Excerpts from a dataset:
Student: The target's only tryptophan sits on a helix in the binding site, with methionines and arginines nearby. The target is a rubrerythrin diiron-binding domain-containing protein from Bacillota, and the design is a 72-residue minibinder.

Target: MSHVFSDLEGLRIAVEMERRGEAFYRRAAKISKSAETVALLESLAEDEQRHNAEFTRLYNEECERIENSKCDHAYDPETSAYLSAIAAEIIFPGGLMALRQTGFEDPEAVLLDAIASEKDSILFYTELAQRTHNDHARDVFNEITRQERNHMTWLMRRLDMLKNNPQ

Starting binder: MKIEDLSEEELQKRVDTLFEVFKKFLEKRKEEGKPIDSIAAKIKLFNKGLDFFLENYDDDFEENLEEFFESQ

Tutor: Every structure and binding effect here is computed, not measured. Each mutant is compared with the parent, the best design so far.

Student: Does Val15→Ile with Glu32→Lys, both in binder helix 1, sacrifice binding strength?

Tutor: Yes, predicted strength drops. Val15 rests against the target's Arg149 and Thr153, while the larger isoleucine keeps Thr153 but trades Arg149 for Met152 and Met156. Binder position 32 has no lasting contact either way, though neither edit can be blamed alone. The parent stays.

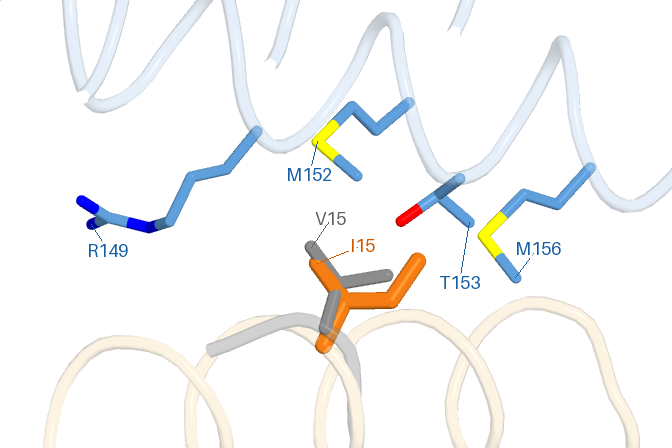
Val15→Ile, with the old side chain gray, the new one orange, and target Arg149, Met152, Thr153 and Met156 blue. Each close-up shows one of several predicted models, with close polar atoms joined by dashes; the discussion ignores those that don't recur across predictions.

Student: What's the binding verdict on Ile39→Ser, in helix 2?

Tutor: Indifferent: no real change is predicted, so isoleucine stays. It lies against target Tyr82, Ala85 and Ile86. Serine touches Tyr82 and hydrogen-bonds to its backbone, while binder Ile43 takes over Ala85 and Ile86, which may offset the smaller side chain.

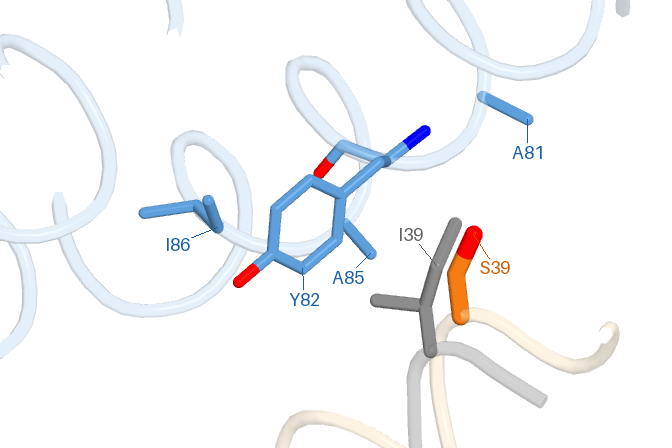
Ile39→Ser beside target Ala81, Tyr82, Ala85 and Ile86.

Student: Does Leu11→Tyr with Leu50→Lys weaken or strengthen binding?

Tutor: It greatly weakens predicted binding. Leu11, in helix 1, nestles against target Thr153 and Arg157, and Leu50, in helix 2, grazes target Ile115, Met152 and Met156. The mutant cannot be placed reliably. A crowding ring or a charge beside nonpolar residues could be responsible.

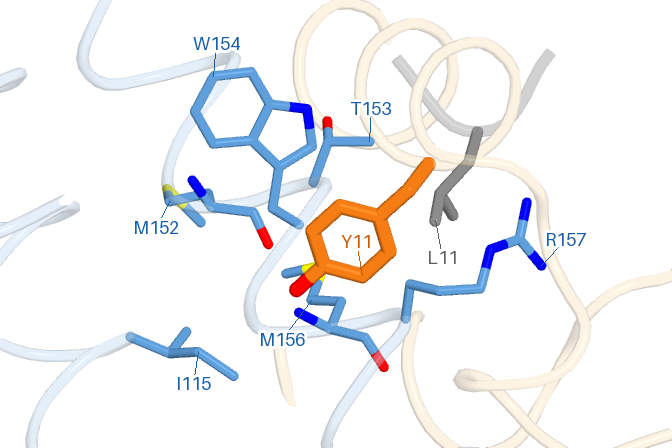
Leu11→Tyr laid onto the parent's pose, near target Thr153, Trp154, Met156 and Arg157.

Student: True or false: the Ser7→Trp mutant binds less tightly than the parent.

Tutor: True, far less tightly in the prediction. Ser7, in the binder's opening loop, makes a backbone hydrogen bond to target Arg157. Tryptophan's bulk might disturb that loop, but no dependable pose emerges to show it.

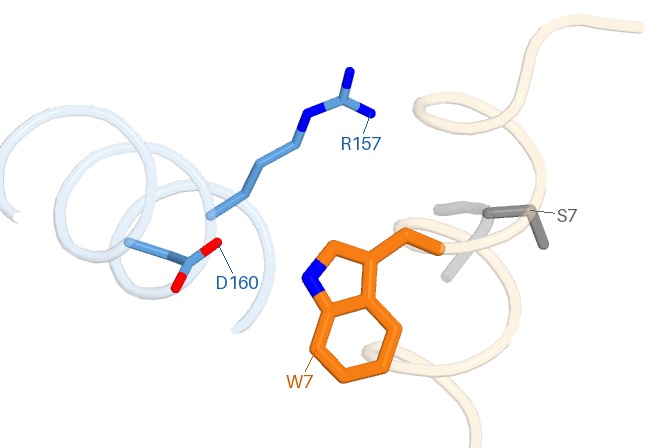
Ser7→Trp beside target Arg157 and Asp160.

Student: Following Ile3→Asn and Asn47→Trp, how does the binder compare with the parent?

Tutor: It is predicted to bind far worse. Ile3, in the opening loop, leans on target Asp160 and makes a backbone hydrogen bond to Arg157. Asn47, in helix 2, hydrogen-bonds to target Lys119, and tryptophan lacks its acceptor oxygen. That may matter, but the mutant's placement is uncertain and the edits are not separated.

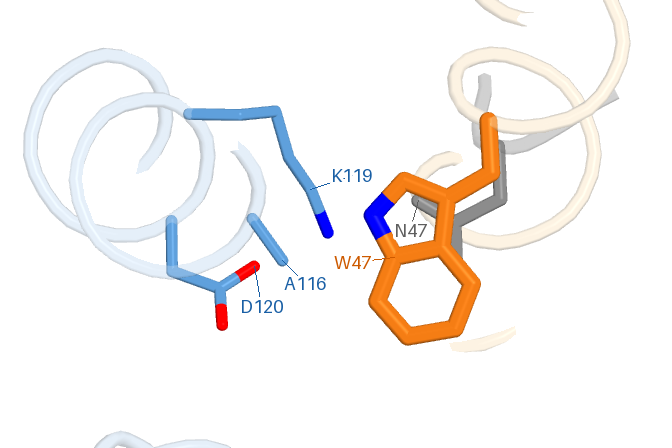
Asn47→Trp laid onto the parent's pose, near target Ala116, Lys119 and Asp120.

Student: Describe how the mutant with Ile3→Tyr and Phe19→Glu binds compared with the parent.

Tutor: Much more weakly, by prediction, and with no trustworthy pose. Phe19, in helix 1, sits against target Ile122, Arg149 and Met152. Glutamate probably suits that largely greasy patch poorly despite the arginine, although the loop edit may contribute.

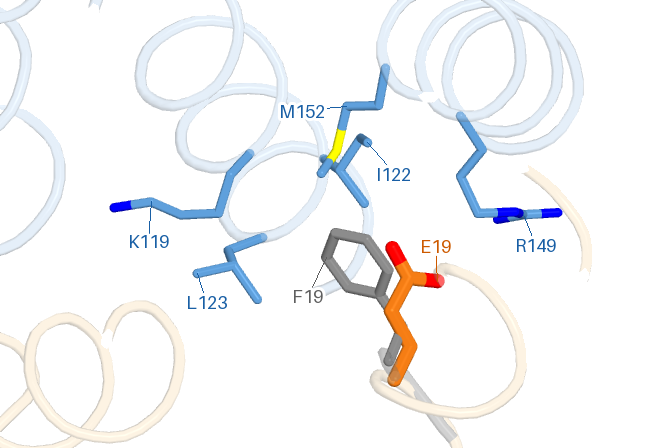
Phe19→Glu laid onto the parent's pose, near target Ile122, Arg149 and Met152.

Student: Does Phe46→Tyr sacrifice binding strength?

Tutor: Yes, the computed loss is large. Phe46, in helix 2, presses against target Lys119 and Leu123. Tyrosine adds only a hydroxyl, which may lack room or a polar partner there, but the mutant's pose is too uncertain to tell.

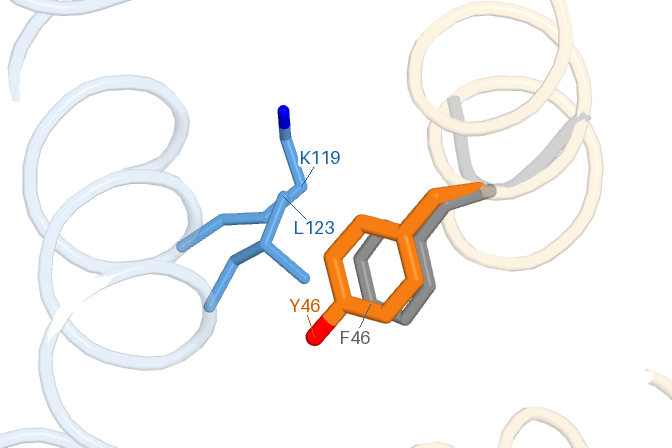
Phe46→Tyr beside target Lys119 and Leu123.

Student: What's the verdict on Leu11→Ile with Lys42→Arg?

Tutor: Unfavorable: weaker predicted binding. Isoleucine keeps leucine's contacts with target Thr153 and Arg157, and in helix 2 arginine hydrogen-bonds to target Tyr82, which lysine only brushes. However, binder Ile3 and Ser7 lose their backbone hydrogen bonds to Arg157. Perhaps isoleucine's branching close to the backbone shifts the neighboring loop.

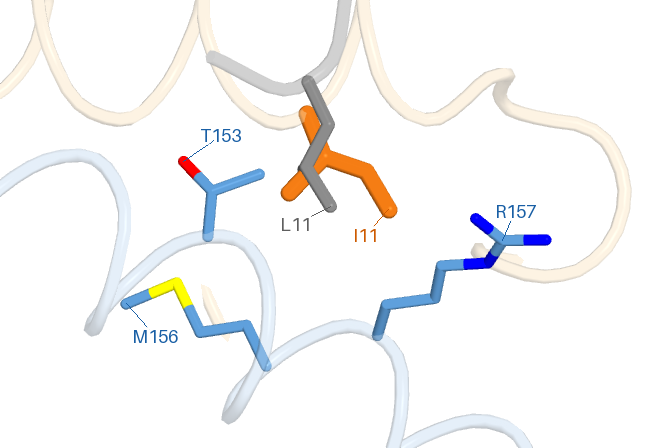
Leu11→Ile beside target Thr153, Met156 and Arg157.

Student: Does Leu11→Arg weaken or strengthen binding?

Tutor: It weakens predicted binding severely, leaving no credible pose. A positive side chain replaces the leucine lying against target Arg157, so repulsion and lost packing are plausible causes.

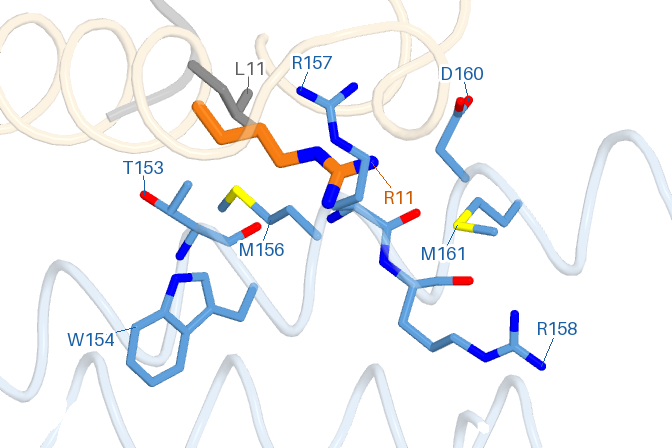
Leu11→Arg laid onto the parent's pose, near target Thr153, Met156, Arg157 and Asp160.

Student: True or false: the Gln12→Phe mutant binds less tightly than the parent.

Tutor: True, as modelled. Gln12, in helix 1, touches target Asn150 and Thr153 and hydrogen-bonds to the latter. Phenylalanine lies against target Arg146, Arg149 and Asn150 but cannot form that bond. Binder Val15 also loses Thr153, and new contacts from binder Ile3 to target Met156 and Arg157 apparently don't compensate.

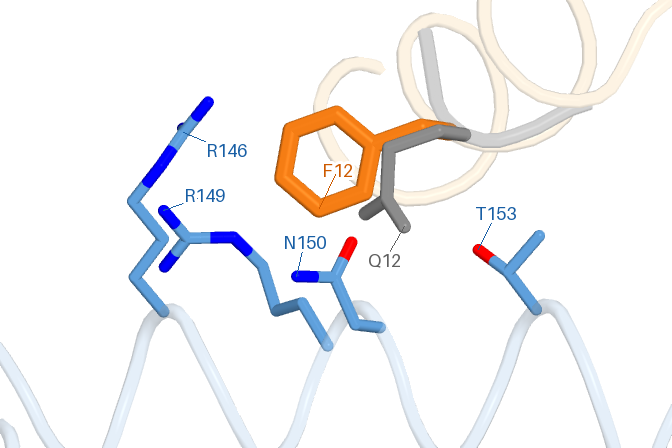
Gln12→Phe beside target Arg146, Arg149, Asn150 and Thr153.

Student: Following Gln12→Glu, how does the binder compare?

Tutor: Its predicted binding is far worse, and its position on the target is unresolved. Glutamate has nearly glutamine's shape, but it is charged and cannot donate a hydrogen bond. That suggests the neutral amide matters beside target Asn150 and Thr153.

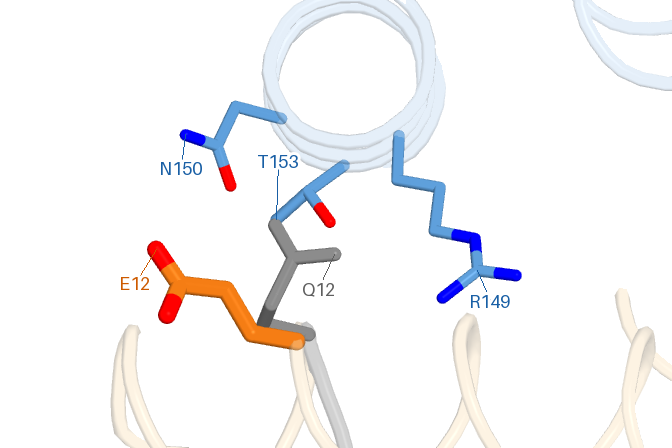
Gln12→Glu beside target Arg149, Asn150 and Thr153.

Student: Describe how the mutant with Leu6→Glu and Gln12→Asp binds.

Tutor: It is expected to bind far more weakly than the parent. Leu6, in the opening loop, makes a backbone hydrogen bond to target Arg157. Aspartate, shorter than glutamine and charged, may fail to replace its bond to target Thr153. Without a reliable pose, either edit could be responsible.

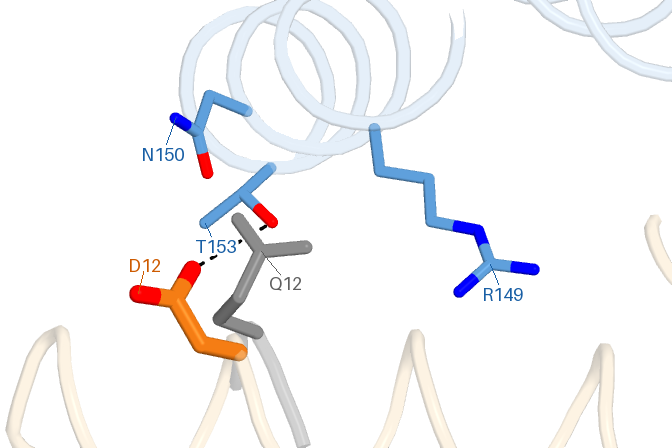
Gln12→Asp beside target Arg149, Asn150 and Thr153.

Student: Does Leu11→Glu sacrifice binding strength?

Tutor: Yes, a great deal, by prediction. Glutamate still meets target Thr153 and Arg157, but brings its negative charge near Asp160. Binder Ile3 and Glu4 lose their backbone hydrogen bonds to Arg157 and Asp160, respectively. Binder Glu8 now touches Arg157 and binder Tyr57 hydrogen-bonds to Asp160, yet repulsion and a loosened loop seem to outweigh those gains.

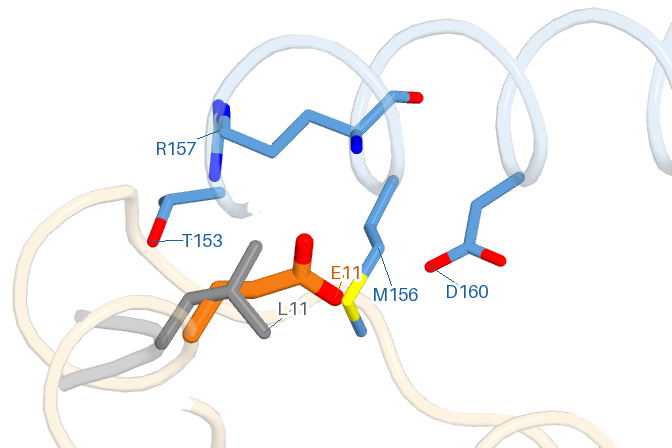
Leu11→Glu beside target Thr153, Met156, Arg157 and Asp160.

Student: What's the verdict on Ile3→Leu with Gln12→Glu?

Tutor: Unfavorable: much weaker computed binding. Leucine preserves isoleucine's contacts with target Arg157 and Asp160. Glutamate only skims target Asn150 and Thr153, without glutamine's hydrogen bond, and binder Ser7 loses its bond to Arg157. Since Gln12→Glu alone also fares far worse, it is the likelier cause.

▶ **Your assignment**: Using the data above, print only the lines starting at the one with "Phe46→Tyr beside target Lys119 and Leu123." and ending at the one with "Leu11→Ile beside target", exactly as they stand, minus the pictures.

▶ **Solved problem**:
Phe46→Tyr beside target Lys119 and Leu123.

Student: What's the verdict on Leu11→Ile with Lys42→Arg?

Tutor: Unfavorable: weaker predicted binding. Isoleucine keeps leucine's contacts with target Thr153 and Arg157, and in helix 2 arginine hydrogen-bonds to target Tyr82, which lysine only brushes. However, binder Ile3 and Ser7 lose their backbone hydrogen bonds to Arg157. Perhaps isoleucine's branching close to the backbone shifts the neighboring loop.

Leu11→Ile beside target Thr153, Met156 and Arg157.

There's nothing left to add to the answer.